The term “comprehensive jurisdiction”, first introduced in a State Council white paper in June 2014, refers to the notion that Beijing has the power to oversee different areas of Hong Kong’s governance.
Under a sweeping national security law imposed by Beijing on Hong Kong in June, acts of secession, subversion, terrorism and collusion with foreign forces could be punishable by life imprisonment.
In a press conference on Friday, Han Wenxiu, deputy director of the Central Financial and Economic Affairs Commission, pledged that Beijing would help Hong Kong strengthen its “unique advantages” as an international city.

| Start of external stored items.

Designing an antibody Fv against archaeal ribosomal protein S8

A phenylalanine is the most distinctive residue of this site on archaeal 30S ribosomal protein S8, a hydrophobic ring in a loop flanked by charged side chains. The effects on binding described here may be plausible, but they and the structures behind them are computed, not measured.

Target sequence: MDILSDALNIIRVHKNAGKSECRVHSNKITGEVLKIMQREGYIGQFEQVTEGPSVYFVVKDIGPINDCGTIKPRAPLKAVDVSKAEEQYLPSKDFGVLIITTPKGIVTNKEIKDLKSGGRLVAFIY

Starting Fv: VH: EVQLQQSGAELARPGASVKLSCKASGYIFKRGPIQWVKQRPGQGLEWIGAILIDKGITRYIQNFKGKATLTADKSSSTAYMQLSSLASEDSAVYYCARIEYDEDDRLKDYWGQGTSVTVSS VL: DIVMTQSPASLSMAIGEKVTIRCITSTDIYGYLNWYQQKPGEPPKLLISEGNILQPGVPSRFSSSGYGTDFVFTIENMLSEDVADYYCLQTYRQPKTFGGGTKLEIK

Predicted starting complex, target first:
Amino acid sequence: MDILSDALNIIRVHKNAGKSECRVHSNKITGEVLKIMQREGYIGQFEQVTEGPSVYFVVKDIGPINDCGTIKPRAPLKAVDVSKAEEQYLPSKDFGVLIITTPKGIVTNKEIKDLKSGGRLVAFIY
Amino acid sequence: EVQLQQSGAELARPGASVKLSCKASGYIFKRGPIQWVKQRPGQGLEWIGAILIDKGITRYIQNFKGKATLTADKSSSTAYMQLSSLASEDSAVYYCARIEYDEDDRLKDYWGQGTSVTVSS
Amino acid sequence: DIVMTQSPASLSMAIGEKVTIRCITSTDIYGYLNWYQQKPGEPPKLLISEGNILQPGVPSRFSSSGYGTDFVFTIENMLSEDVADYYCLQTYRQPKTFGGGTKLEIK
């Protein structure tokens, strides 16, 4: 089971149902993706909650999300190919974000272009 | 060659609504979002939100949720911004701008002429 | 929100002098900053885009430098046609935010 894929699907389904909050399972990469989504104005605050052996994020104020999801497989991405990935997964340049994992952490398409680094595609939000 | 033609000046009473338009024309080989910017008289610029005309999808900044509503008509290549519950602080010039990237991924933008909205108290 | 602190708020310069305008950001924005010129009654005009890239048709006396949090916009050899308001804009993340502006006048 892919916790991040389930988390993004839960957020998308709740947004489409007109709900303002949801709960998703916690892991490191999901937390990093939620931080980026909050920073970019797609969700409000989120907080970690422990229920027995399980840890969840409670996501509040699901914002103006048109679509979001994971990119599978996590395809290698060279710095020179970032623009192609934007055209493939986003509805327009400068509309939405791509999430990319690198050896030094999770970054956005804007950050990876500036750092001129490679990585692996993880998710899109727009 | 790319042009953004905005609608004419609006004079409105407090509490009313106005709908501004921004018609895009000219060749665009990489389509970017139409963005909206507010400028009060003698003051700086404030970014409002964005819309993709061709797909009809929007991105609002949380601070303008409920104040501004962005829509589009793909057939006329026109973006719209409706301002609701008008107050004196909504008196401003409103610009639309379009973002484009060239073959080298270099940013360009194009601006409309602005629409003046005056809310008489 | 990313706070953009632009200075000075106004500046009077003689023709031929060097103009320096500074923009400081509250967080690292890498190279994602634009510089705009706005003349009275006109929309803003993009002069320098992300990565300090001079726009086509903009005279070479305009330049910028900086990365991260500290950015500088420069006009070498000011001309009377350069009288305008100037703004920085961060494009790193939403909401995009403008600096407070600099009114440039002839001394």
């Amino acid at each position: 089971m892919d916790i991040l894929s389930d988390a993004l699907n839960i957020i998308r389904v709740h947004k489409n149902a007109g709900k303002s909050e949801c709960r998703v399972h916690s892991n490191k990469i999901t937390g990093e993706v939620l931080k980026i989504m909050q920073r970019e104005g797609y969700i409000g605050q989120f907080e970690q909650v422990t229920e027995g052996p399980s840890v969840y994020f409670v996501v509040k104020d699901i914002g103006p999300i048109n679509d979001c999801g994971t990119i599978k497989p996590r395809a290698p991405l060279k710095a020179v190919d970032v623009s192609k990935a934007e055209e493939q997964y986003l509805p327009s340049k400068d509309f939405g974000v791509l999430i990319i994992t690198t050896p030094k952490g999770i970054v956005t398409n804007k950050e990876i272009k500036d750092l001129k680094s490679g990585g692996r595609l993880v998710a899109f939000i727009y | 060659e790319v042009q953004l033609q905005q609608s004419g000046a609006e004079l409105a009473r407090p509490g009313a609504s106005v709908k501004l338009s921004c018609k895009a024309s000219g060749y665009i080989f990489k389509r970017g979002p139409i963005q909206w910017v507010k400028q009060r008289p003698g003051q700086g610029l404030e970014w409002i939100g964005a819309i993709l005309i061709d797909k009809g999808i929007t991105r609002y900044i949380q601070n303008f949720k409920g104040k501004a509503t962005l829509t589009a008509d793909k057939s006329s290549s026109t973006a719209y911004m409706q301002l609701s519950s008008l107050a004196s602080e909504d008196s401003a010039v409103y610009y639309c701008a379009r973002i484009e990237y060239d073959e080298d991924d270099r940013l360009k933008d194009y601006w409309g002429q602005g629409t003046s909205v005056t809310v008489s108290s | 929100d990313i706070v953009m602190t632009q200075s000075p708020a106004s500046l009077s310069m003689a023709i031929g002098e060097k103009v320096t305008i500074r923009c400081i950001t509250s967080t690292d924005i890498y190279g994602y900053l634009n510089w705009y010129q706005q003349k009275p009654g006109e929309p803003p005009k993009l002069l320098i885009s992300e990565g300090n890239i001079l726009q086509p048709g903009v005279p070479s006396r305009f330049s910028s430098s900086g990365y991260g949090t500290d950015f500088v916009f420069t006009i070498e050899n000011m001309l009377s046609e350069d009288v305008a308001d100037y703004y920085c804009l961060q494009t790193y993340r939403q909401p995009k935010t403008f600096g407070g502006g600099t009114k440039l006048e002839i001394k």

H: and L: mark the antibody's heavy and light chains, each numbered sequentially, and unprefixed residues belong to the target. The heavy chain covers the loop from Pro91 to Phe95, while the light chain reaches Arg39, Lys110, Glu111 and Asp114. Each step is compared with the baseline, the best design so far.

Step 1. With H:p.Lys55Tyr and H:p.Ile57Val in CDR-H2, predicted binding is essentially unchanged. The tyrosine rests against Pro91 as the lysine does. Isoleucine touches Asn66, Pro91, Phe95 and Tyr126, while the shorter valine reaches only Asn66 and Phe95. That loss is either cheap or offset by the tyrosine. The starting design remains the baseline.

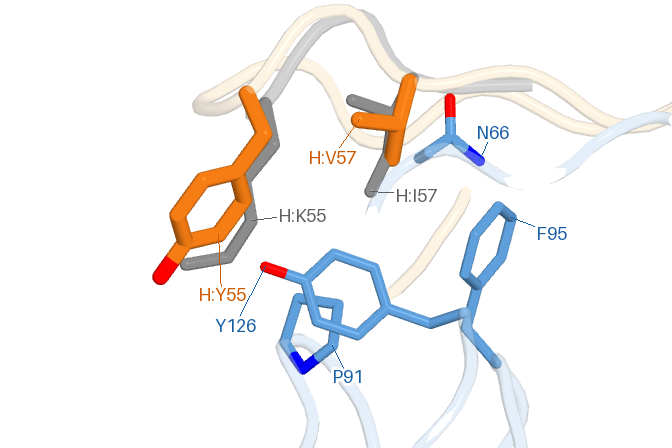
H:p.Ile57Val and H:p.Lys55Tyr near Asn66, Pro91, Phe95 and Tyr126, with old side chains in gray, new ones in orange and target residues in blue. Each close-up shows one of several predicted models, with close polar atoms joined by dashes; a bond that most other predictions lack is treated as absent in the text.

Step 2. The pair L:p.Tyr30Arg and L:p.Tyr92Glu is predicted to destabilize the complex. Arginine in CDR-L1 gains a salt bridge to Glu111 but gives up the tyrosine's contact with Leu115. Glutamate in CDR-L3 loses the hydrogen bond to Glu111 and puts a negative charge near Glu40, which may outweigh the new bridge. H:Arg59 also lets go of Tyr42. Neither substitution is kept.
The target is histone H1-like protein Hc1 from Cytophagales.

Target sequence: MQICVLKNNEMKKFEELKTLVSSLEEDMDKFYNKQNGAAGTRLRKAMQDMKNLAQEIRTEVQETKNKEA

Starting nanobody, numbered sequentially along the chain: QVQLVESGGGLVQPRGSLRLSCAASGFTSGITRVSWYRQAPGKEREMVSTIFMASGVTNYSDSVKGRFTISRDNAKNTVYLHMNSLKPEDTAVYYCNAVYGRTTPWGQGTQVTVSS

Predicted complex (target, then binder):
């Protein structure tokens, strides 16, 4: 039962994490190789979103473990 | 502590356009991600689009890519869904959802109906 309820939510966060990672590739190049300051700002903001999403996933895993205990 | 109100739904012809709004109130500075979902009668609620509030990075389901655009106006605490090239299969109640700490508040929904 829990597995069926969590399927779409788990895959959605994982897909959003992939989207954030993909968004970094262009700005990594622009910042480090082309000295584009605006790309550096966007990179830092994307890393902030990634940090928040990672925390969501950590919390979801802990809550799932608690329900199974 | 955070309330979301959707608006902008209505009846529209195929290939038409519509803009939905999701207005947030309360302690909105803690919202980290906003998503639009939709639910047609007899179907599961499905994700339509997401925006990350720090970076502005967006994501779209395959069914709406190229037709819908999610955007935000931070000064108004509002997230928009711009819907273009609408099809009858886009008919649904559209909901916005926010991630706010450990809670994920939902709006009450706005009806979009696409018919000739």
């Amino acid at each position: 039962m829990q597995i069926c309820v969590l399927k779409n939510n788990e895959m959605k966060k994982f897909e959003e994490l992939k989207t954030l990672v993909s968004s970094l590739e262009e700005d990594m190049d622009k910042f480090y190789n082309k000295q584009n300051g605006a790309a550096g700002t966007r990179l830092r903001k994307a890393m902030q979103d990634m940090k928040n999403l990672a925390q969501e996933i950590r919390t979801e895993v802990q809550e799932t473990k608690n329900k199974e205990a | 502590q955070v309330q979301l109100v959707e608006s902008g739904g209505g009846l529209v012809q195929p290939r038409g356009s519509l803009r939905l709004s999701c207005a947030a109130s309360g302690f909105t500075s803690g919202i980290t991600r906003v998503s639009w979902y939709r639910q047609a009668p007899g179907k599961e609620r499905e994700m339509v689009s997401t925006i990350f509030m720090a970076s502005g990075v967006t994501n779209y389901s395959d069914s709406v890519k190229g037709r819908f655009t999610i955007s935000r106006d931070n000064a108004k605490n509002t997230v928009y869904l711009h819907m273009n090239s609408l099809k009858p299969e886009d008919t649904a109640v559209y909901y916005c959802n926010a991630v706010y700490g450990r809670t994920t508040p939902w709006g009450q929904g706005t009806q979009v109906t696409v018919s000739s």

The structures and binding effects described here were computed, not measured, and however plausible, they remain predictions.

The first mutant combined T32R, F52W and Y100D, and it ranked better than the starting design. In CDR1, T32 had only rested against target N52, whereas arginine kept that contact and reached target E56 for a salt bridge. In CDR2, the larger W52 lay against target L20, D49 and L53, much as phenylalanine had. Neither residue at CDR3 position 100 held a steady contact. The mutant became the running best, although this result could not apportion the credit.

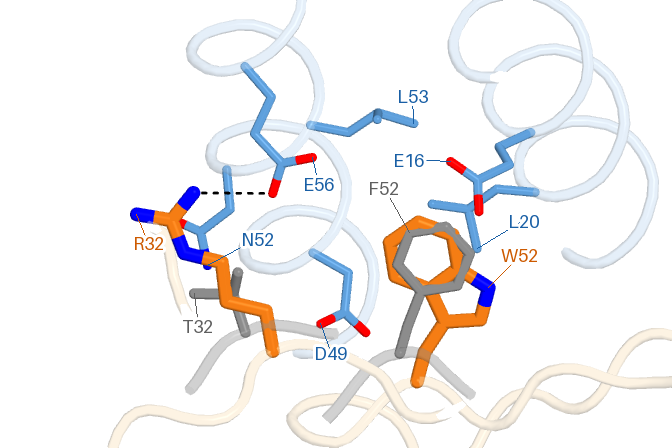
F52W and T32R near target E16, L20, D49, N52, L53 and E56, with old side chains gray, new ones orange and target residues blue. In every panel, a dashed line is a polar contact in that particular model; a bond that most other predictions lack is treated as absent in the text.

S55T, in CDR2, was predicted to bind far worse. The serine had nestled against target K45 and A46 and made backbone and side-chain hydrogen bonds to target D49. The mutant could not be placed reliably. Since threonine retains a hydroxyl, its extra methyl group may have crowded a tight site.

Those lines were repeated in Tuesday’s proposal, which said Beijing would support Hong Kong and Macau in “consolidating and enhancing their competitive advantages”.
“We support [the two cities] in … realising the diversified and sustainable growths of their economies,” it added.
Pro-Beijing lawmaker Priscilla Leung Mei-fun, also a member of the Basic Law Committee, said: “It is only natural that the central government will tighten its control over Hong Kong after last year’s social unrest, which, to the central government, exposed the problem that Hong Kong has no threshold for foreign interference.”
Lau Siu-kai, vice-president of semi-official think tank the Chinese Association of Hong Kong and Macau Studies, said Beijing had placed more emphasis on its power over the city.
“The message is that the central government will make more use of its power to deal with Hong Kong affairs and lead the development of Hong Kong,” he added.
But opposition lawmaker Wu Chi-wai, chairman of the Democratic Party, said Beijing needed to realise that its tough stance on Hong Kong, and Lam’s governance, were also to blame.
“It is their policies that have made Hong Kong society so divided and unstable. They are actually threatening national security,” he argued.